Set the \(v\sin{i}\) and \(RV\) for the extrinsic model#

[7]:
extrinsic_layer = ExtrinsicModel(wavelength_grid, device=device)

We set natural log of the rotational broadening for numerical purposes.

[8]:
vsini = torch.tensor(11.1)
extrinsic_layer.ln_vsini.data = torch.log(vsini)

For technical and historical reasons, the radial velocity augments the stellar emulator.

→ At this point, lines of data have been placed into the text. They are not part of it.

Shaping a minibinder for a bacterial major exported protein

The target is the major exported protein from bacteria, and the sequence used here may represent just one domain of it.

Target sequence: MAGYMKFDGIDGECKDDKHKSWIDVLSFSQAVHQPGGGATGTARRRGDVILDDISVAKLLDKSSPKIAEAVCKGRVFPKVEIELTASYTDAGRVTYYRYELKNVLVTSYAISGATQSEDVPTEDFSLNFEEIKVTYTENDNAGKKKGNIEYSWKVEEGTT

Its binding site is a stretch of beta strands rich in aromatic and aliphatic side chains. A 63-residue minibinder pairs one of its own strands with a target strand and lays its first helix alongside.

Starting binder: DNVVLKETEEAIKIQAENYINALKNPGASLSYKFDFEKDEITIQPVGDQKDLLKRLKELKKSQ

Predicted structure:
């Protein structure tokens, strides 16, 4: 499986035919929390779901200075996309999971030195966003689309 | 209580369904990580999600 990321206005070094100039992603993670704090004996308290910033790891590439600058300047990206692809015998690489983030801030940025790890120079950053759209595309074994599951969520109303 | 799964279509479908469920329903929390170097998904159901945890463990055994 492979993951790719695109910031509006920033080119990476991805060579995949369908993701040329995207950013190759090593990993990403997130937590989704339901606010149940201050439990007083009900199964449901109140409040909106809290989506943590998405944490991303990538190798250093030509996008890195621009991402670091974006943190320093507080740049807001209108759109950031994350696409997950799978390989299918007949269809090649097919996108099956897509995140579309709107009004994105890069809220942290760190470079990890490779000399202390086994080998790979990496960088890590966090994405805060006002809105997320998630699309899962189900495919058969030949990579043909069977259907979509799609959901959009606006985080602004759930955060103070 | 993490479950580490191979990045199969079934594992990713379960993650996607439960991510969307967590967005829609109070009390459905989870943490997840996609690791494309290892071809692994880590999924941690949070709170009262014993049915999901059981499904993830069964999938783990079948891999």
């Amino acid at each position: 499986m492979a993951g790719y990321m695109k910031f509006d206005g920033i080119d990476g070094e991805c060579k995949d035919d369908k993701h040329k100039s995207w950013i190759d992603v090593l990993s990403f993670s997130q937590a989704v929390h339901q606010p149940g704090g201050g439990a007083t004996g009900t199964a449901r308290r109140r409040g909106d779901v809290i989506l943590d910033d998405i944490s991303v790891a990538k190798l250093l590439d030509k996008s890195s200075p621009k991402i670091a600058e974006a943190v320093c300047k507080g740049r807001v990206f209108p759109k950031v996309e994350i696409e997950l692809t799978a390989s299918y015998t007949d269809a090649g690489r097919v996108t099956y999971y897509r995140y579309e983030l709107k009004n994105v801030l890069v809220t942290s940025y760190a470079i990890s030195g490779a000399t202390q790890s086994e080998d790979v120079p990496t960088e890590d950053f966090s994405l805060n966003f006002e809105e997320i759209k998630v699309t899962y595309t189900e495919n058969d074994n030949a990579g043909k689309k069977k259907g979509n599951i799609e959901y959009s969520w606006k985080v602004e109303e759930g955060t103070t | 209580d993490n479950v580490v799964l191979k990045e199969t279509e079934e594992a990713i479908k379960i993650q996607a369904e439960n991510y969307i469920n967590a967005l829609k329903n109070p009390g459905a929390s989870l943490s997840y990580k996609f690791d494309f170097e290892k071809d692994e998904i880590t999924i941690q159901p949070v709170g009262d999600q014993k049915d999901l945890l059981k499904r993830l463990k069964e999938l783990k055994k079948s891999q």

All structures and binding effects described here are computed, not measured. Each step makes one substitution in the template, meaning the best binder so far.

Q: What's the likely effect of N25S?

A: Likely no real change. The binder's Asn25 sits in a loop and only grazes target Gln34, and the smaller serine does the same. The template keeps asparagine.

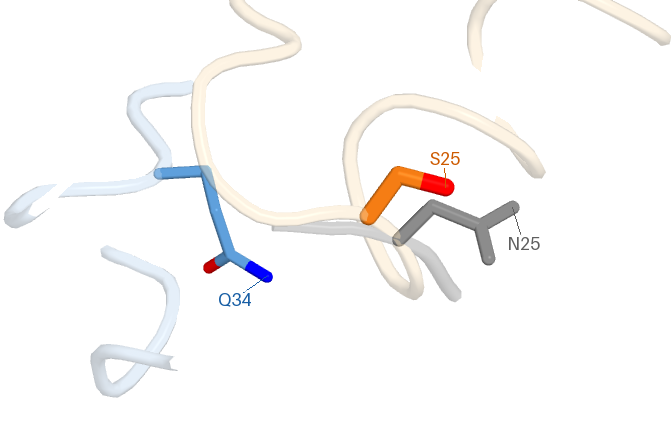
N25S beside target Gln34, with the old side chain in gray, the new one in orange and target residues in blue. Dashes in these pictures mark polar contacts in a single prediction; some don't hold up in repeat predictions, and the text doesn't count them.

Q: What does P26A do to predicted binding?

Ideally this change would live instead under the ExtrinsicModel umbrella, and we are contemplating making that change.

[9]:
RV = torch.tensor(-5.6789)
stellar_emulator.radial_velocity.data = RV

Key idea: The output of one model is the input to the next#

The symmetry should feel wholesome: the stellar forward model goes into the extrinsic model, as if it were an anonymous component on a factory conveyorbelt.

[10]:
stellar_flux = stellar_emulator.forward()
modulated_flux = extrinsic_layer(stellar_flux)
Recall that both layers have tunable parameters, and PyTorch stores the order of operations in its memory.
(For plotting purposes we have to “detach” from this over-zealous memory, and ensure that the data is on a cpu.)
[11]:
y1 = stellar_flux.detach().cpu().numpy()
y2 = modulated_flux.detach().cpu().numpy()
[12]:
plt.figure(figsize=(8, 5))
plt.step(wavelength_grid, y0, label='Unperturbed stellar clone')
plt.step(wavelength_grid, y1, label=f'RV-shifted by {RV:0.2f} km/s')
plt.xlim(11_098.2, 11_099.7); plt.ylim(0.7, 1.05)
plt.legend();
../_images/tutorials_demo4_18_0.png

Neat! Notice how the pixel coordinates stay in the same place, but the line-center positions change the fluxes evaluated at those coordinates. The spectrum is not merely a translation of coordinates, its a re-evaluation of the coordinates with new line center positions. This design choice ensures that the radial velocity is “auto-differentiable”.

[13]:
plt.figure(figsize=(8, 5))
plt.step(wavelength_grid, y1, label=f'RV-shifted by {RV:0.2f} km/s')
plt.step(wavelength_grid, y2, label=f'Rotationally Broadened ')
plt.xlim(11_070, 11_100)
plt.legend();
../_images/tutorials_demo4_20_0.png

Voilá! We successfully modulated the cloned spectrum with both rotational broadening and radial_velocity. We have not yet shown the full power of this technique: through the “magic” of autodiff, these physically interpretable values can get updated simultaneously as the line strengths themselves are all perturbed. We will see this tuning in the next step.